I am looking to maximize my marking area and am wondering if this is possible before I start messing with settings. Is it possible to use the full circular marking area of the laser. For example, a 300x300 lens should yield a 424mm diameter circular working area. I have a couple longer parts that I’d like to mark in a single pass.
Not sure if this is as easy as setting the larger working area at 424x424 or if I risk damaging my system. Or does the EZCad control board prevent using the full area anyway.
When calibrating lens with the 9 point utility, LB has a maximize work area feature. I haven’t tried it but another member reported using it with success Please report back if you give it a try.
I finally got a chance to test this and it kind of works but kind of doesn’t The working area got larger, but the scale accuracy got worse. If I draw and mark a 12in x 12in square it is dead on. 10x10 is slightly undersized, and 5x5 even more so. Is this behavior expected? I have my settings below in case something stands out.
As a bonus, I was hoping to use the Field > Angle setting to square up my laser output with a custom base. To fit in our existing enclosure, this angle would need to be set to 50 degrees. When I make this setting scale seems to be affected and parts can get cutoff. I’d be happy with any thoughts here as well. Obviously building a new safety enclosure is the best bet, but was hoping it could be done via a setting for the time being.
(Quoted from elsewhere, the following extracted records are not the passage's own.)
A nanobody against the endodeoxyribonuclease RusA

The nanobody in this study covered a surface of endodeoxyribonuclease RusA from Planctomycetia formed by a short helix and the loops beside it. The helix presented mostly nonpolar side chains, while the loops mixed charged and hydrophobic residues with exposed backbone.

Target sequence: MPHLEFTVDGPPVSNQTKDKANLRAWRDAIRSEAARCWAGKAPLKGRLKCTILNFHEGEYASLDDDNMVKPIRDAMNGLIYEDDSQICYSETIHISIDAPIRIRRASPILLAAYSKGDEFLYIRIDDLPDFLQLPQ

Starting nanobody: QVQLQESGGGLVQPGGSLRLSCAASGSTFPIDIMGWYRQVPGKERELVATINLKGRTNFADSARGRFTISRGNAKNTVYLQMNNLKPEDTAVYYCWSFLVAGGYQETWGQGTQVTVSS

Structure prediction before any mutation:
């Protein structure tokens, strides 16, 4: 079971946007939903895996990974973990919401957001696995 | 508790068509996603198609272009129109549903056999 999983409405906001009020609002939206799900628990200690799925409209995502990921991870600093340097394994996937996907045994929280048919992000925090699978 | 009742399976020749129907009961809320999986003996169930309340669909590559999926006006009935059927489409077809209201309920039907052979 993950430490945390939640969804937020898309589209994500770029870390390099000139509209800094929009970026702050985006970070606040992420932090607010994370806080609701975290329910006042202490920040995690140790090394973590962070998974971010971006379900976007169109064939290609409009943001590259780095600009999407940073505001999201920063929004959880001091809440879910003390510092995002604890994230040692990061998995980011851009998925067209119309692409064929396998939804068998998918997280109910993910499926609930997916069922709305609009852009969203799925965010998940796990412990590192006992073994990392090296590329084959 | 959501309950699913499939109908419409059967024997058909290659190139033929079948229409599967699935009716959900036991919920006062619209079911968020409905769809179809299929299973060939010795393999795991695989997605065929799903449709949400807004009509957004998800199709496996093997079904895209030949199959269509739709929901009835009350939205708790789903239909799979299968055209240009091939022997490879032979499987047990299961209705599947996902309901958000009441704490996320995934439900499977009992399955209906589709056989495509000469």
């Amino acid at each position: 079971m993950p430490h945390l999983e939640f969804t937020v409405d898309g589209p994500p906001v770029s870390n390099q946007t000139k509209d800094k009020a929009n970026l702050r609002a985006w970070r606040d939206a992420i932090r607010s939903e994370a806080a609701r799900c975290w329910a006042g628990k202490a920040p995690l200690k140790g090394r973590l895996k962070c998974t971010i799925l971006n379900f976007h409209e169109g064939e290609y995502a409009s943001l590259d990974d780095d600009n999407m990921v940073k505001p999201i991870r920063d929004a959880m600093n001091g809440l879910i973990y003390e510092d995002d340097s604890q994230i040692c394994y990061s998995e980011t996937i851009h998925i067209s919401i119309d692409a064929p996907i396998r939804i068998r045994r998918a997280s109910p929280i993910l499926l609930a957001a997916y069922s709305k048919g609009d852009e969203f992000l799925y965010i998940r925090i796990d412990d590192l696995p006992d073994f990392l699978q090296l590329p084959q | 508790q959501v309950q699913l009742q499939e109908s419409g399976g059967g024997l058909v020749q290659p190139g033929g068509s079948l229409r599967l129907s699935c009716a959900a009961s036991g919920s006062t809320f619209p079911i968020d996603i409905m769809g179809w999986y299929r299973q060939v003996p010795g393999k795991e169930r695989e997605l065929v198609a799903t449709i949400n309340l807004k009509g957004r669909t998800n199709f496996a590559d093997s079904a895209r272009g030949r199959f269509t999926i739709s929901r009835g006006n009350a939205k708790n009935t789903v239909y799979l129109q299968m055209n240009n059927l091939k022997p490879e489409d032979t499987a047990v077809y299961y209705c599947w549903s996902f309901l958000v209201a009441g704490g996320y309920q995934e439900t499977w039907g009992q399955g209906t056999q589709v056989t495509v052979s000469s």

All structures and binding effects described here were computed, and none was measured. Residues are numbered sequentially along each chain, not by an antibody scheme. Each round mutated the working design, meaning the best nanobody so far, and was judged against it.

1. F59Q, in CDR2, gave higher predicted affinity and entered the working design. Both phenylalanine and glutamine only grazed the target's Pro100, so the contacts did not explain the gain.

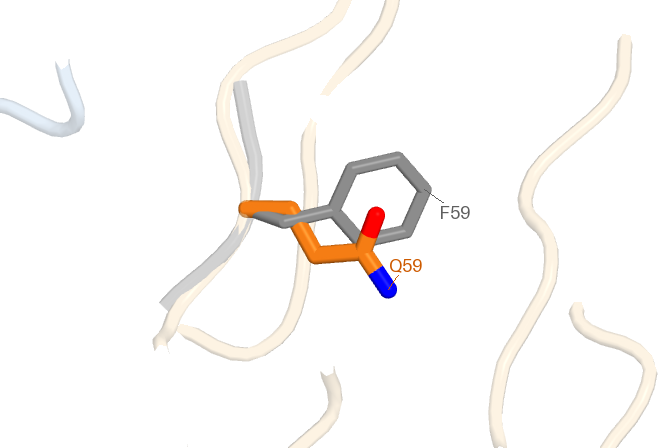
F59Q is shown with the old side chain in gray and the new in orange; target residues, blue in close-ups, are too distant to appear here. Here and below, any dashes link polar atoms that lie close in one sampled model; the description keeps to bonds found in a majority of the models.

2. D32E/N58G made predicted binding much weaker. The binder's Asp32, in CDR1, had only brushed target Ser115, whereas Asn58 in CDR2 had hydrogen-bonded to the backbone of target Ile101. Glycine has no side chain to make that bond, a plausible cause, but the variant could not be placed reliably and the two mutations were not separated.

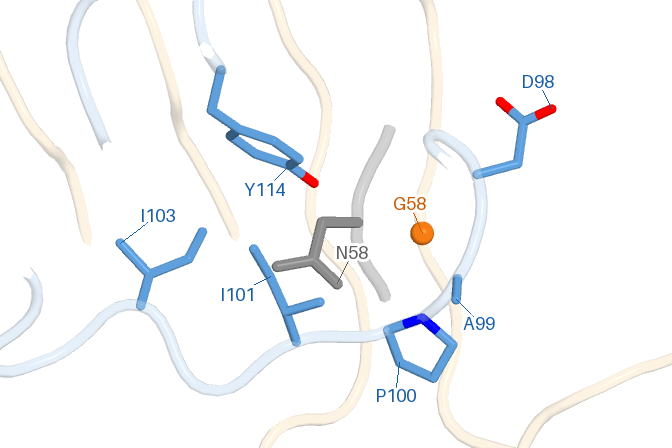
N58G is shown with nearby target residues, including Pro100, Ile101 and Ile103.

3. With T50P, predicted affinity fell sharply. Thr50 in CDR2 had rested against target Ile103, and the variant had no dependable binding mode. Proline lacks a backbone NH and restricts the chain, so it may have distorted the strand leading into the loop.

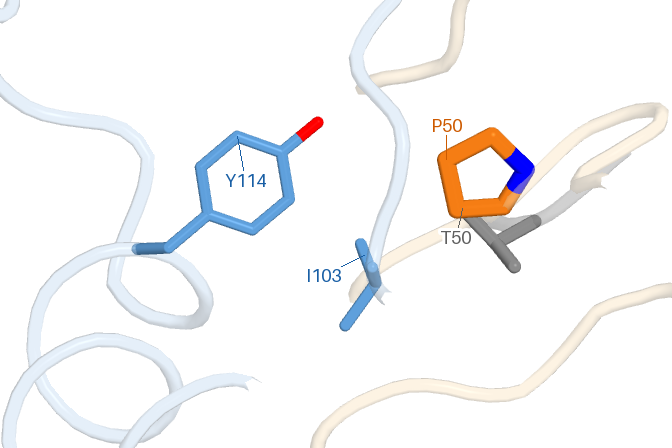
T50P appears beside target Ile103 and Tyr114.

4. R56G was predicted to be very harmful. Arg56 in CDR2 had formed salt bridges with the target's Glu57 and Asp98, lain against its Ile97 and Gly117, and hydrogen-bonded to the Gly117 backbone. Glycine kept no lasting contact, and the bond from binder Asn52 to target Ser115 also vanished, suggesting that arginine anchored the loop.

Interesting I never get skew other then 1.000 on any of my 3 lenses with the 9 point correction, did you measure corner to corner and manually adjust or did the correction give you that?
To answer your question, no, not expected. Assuming you are using the 300x300, 12x12 is oversized by a little but the other sizes should be spot on.
What percentage did you use for your calibration?
How did you figure this? You can’t get a 424mm circle in a square that is only 300mm on each side.
To use it, it has to be focused and the area coverage is limited. Most of these lenses have a set angle they work with. Mostly +/-28 deg, although I’ve see a few with up to around +/-30 deg. I think coverage is limited by lens length at which point you get distortion from the lens.
This is the defined area of coverage. If you shrink it, you change the how the lens in corrected. You can only do this by a lens change. The surface speed of the laser or scan rate has to take into account the head height or lens focal length for a corrected value. Unlike a gantry where this is fixed, the galvo has to move at a different rate depending on the lens length.
As far as I know, there’s no way to configure a longer lens to have a smaller coverage area.
I understood the OP differently, sounds like he calibrated to max size and then just burned and measured the smaller squares as a back check, didn’t re-calibrate or shrink.
If that’s the case, I also think the “Maximize working area” gives him a larger square then 300x300 (12"x12" test square, 13.86" x13.86" maximum field) but causes a little distortion with the 5"x5" and 10" x 10" test squares. I don’t use the “Maximize working area” feature (except when I first noticed it and experimented with it a little bit) and my test squares burn to pretty tight tolerances.
I thought I heard rumors there was going to be a 16 point correction that would improve corrections on lenses with non linear errors, like what the OP describes.
To solve all of field problem we are must use full field galvo correction. Its a better way for compensation of all lens distortion. Seacad use multipoint correction but with linear interpolation. Ezcad 3 use interpolation with smooth function.
You get 424 as the square is inside the circle, not outside. If you use a circle inside the square, then you are minimizing your working area, not maximizing.
And Albroswift is correct, I was using the 12x12, 10x10, and 5x5 as burn tests to verify the resulting accuracy. I was not changing the field of view. Apologies as this was explained poorly on my part.
I think the 12x12 is a bad test case. Just because it shows when framing and marks doesn’t mean I should trust it. A 12x1 would be a safe bet as it fits within the 13.86" circle that the maximize checkbox returned for a value.
Perhaps the reason the maximize function returns a width of 13.86" is taking into account what jkwilborn is saying about the scan angle, but that would mean we start to get defects as we approach the 11.81" (300mm) limits that touch the edge of that circle. Ideally we would be able to rotate that square within the circle and get the same results at any angle. Thus maximizing the output.
I think you have it right, but proof is in the pudding. After the 9 point correction there is a scale feature for fine tuning, might try it at 8x8 or 9x9, and then try back checking larger and smaller squares. With my 300x300 lens fine tuning scale at 290x290 gave me really good results all the way down to 100x100, 50x50 but every lens is different.